So Kiki has been missing but calling out to him, even "appearing" once. He meets and falls for a hotel front desk working in Sapporo, then meets a 13-year old psychic whose parents ask him to care for her because they're busy and she's weird. He also meets the sheep man in an alternate universe and is told he needs to keep dancing. He sees Kiki in a movie staring his middle school classmate. He reconnects and befriends this classmate and they get a pair of hookers together. Then the one the protagonist was with is found dead a few days later. He's taken in for days of questioning but the police know he didn't do it.

STILL SPOILERS: Then the protagonist is off to Hawaii to connect the 13-year-old with her mother who is now dating a one-armed poet. In Hawaii he has a vision of Kiki who shows him a room with five skeletons. Back in Tokyo, he goes to see the movie again with the 13-year-old who tells him that the movie star killed Kiki. Then the movie star more or less confesses and commits suicide. Now Kiki, a prostitute, the one-armed man (who was hit by a truck earlier, did I forget to mention?), and the movie star are dead. There's one more skeleton in the room.

MORE SPOIILERS: He goes back to Sapporo desperate to keep the hotel front desk clerk from becoming that last skeleton. They finally have sex (something he's wanted to do since he met her at the very beginning of the book) and then they try to track down the sheep man who is gone. He awakens thinking that the hotel clerk is dead, but she's just waiting to have sex with him again. Relieved that it was the sheep man's skeleton and not hers, he decides to move to Sapporo to be near her and decides maybe to write something for fun instead of his crap puff pieces. The end.

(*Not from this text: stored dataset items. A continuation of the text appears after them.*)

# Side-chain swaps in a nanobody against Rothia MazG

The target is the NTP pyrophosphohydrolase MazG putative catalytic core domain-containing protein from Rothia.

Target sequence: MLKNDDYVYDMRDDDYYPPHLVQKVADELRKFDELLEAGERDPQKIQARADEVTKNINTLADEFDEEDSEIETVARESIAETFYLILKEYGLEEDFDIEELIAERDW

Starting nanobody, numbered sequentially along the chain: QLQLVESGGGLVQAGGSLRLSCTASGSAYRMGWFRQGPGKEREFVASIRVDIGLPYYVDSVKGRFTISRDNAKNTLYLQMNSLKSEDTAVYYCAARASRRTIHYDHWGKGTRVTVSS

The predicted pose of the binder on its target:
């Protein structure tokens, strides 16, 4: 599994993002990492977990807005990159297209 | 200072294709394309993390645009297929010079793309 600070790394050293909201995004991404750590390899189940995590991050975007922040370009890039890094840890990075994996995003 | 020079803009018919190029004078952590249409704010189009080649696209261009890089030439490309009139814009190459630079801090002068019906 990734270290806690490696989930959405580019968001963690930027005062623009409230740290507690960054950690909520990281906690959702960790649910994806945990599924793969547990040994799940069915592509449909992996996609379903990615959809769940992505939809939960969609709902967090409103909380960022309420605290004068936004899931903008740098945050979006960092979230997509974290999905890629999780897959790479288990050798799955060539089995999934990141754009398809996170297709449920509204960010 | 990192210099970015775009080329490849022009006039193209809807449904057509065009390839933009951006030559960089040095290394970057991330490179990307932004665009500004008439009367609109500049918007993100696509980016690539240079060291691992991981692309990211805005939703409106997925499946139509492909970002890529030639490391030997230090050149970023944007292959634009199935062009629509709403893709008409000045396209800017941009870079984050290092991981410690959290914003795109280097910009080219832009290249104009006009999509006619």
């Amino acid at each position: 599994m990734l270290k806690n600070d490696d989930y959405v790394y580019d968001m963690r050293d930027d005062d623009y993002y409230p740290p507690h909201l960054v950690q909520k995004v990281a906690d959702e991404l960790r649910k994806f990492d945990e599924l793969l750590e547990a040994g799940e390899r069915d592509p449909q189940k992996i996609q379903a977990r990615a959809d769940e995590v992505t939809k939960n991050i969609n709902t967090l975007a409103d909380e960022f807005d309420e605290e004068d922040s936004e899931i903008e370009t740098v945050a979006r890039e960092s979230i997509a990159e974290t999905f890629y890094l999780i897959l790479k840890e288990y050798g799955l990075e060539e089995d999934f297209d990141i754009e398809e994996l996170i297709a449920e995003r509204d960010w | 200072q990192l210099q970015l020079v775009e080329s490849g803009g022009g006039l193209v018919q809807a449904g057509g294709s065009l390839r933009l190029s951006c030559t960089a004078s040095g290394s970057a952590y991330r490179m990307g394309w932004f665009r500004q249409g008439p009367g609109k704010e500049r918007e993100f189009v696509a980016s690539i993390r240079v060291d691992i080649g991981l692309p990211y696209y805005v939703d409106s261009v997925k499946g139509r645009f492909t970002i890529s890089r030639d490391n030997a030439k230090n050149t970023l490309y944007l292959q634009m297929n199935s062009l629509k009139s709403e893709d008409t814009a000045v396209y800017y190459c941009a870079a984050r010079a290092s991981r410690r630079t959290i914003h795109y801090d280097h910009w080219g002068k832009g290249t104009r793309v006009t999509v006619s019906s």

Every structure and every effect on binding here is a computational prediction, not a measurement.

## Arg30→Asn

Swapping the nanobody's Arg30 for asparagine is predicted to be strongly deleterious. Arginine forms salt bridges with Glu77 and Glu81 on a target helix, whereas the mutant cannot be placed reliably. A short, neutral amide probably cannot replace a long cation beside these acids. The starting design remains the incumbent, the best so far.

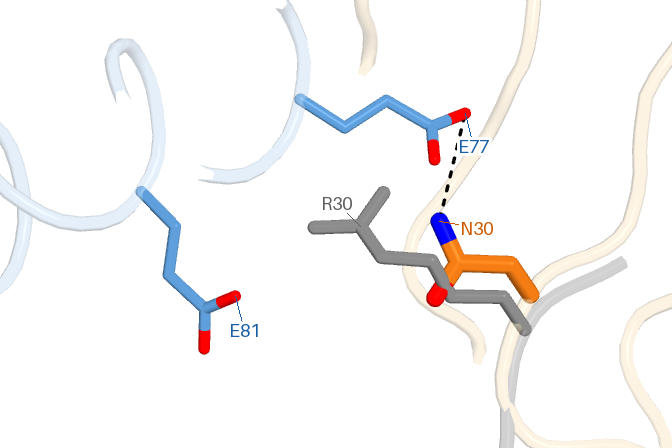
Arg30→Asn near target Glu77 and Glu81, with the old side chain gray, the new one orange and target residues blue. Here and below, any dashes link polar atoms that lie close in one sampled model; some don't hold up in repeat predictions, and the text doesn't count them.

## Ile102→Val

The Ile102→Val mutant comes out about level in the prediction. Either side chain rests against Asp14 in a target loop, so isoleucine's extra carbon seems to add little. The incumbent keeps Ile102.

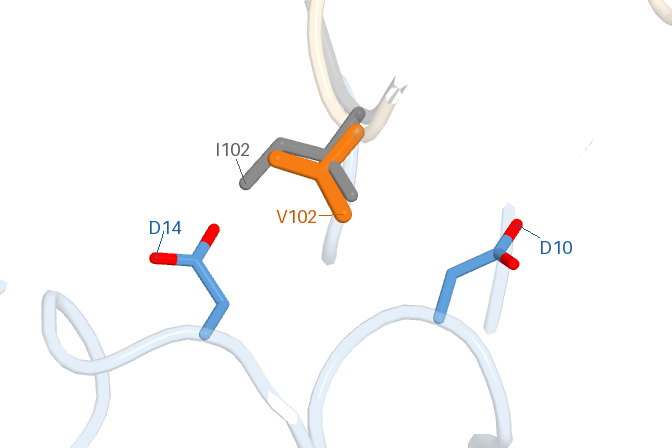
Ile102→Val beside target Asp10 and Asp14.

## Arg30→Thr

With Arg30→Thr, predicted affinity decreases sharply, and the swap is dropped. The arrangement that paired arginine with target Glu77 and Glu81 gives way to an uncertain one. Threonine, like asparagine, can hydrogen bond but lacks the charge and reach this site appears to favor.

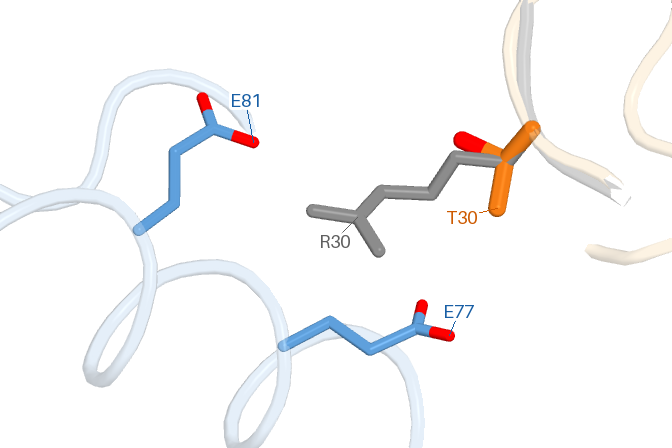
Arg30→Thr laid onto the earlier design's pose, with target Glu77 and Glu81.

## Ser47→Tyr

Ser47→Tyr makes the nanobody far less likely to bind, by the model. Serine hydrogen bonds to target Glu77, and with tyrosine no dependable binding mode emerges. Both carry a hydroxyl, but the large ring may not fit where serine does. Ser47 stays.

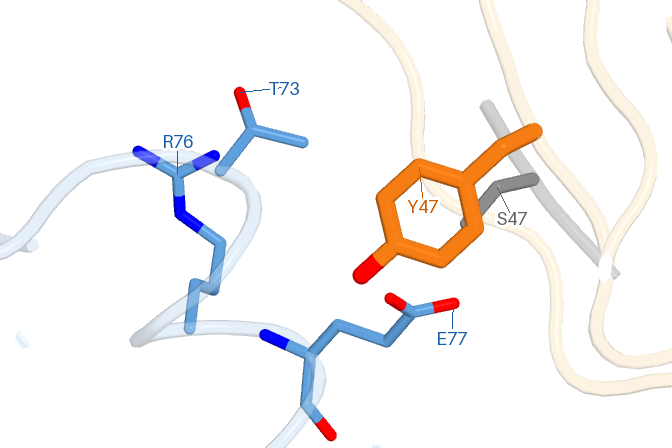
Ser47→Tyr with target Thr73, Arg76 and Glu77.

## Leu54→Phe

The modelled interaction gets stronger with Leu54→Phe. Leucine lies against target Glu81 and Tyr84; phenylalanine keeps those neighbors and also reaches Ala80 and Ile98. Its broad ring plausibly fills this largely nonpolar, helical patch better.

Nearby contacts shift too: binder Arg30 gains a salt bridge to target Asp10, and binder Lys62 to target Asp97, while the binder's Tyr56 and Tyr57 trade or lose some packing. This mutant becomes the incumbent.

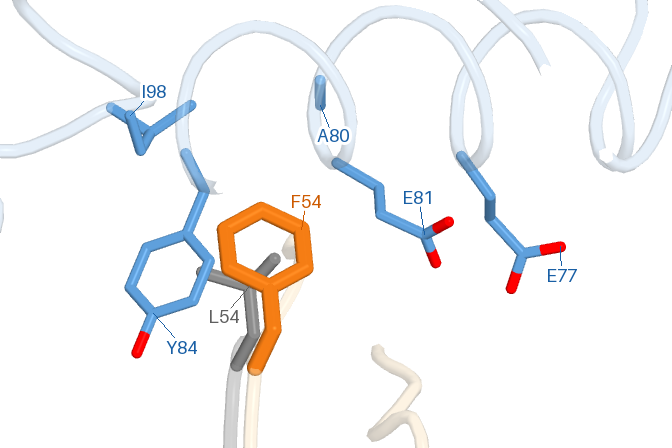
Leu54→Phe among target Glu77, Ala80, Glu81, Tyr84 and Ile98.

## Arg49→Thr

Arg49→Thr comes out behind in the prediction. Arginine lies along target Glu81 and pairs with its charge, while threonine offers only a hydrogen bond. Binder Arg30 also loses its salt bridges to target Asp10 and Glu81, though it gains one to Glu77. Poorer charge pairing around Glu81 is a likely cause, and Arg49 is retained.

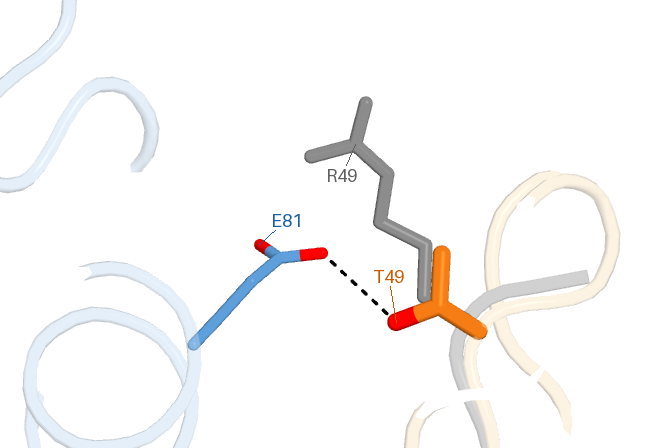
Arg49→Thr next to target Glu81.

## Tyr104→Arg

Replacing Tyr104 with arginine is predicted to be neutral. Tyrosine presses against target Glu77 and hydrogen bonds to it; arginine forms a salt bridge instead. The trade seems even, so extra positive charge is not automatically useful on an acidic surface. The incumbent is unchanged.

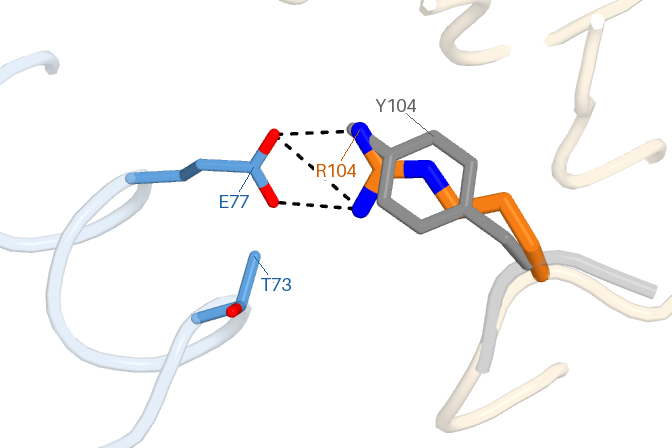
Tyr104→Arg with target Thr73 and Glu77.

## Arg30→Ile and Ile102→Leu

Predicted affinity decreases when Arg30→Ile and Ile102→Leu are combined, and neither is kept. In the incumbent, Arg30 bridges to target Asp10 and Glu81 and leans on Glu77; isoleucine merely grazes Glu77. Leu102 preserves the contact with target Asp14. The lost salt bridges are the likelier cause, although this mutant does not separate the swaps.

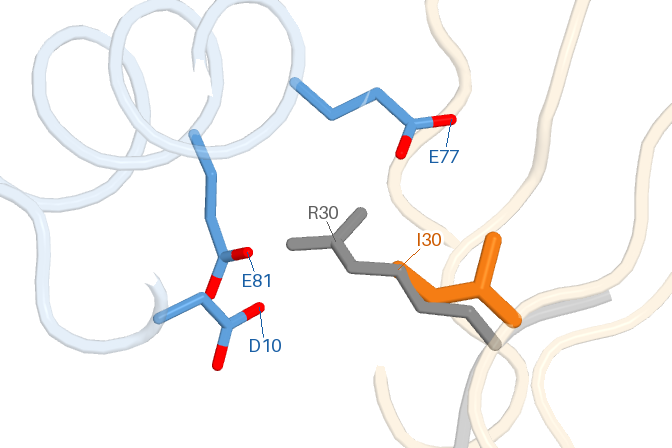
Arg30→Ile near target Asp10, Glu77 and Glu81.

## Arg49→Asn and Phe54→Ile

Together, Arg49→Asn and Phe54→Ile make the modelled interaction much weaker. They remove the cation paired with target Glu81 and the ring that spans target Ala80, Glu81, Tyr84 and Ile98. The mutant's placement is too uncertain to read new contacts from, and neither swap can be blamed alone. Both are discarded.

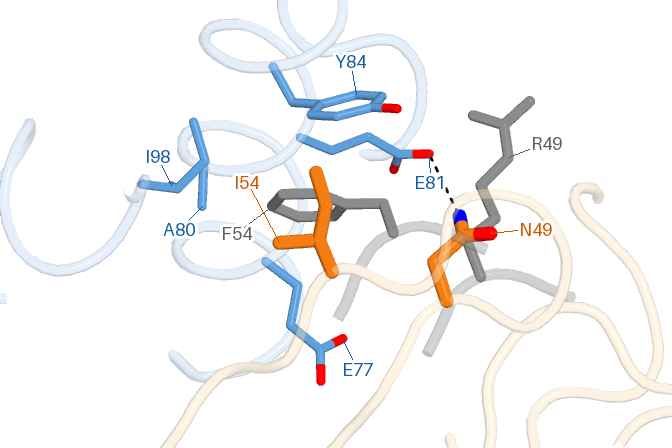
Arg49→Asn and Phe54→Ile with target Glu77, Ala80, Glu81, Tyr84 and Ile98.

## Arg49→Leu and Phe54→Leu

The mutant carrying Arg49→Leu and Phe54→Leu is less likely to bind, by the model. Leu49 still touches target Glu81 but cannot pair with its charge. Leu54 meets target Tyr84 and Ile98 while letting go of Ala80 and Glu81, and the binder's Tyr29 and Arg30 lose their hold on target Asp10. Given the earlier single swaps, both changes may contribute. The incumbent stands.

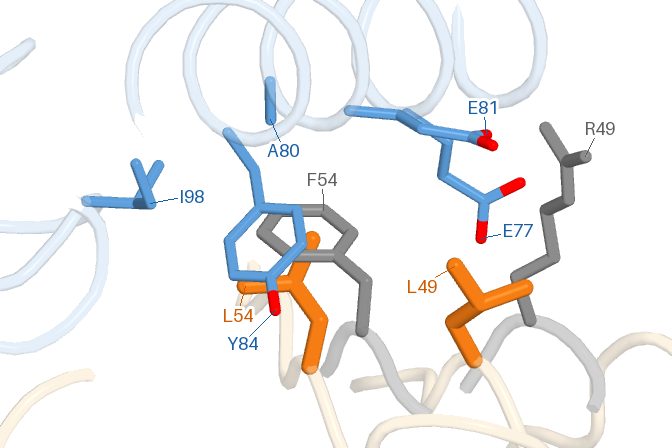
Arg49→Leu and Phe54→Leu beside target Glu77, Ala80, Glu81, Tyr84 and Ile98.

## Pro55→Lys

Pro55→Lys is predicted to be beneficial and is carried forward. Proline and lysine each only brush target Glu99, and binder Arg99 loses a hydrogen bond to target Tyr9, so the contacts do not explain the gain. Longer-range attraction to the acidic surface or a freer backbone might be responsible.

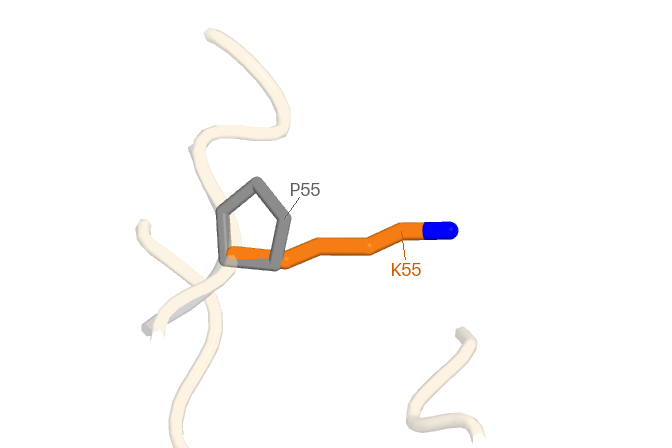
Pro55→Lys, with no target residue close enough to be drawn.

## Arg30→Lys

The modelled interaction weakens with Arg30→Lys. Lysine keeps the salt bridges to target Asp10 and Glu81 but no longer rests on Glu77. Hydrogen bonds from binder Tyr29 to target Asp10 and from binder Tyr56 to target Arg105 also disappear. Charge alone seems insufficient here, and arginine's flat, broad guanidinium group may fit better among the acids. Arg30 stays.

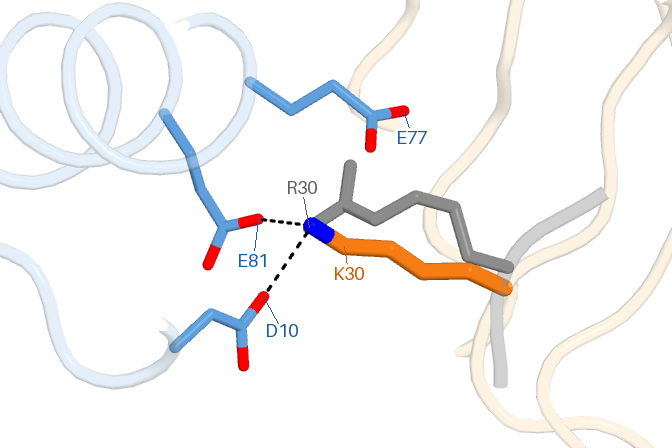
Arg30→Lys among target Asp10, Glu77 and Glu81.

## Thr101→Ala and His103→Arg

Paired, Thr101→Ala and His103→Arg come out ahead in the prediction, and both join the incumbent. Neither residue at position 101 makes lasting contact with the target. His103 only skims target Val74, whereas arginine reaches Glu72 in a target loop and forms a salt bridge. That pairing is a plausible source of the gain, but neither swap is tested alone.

AND MORE SPOILERS: So...was Kiki calling to him in the very beginning just a way to start a journey to get him laid by the hotel clerk and writing meaningful stuff again? Was all the death in between was just to support that? Was the 13-year-old psychic who we come to care about so much, but who is just dropped from the story after being the focus of more than 1/2 the novel, just a prop in the journey? I don't really know, but the ending came so quick and with such little revelation that it was shockingly simple. Things weren't really tied together, the deaths didn't seem meaningful, it was more like just a bunch of things that happened in his life that helped him get out of the drudgery (example, was the 13-year-old's only point to actually connect Kiki's murder to the movie star? Is that why we needed her in the book? Cause that's a lot of ink and caring to spend on a character just to connect the dots and then be dropped from the story). I mean, the outcome for the protagonist is sort of good and all, but for the intensity of every character and interaction, the end result was pretty pedestrian. There really wasn't any big revelation, any big understanding, any real resolution. Just a "oh, whew, the people I really liked are all dead now, but at least I'm sleeping with the hotel clerk and maybe I'll write a short story too." Um, sorta lame.

SPOILERS OVER, SPOILERS OVER!

So basically, the book was really really fun with great characters, interesting drama, mystery, deaths, and lots of interesting insight and humor and rumination and whatnot...but the ending just happened quick and was a pretty minor outcome given the immensity of the setup. Had the ending somehow been...I don't know...bigger? more thoughtful? deeper? then this would have been a possible 9/10. But given that the ending was sort of a let down, I can't find a way to give "Dance Dance Dance" more than a 7.5/10. The vault was excellent, but it didn't stick the landing.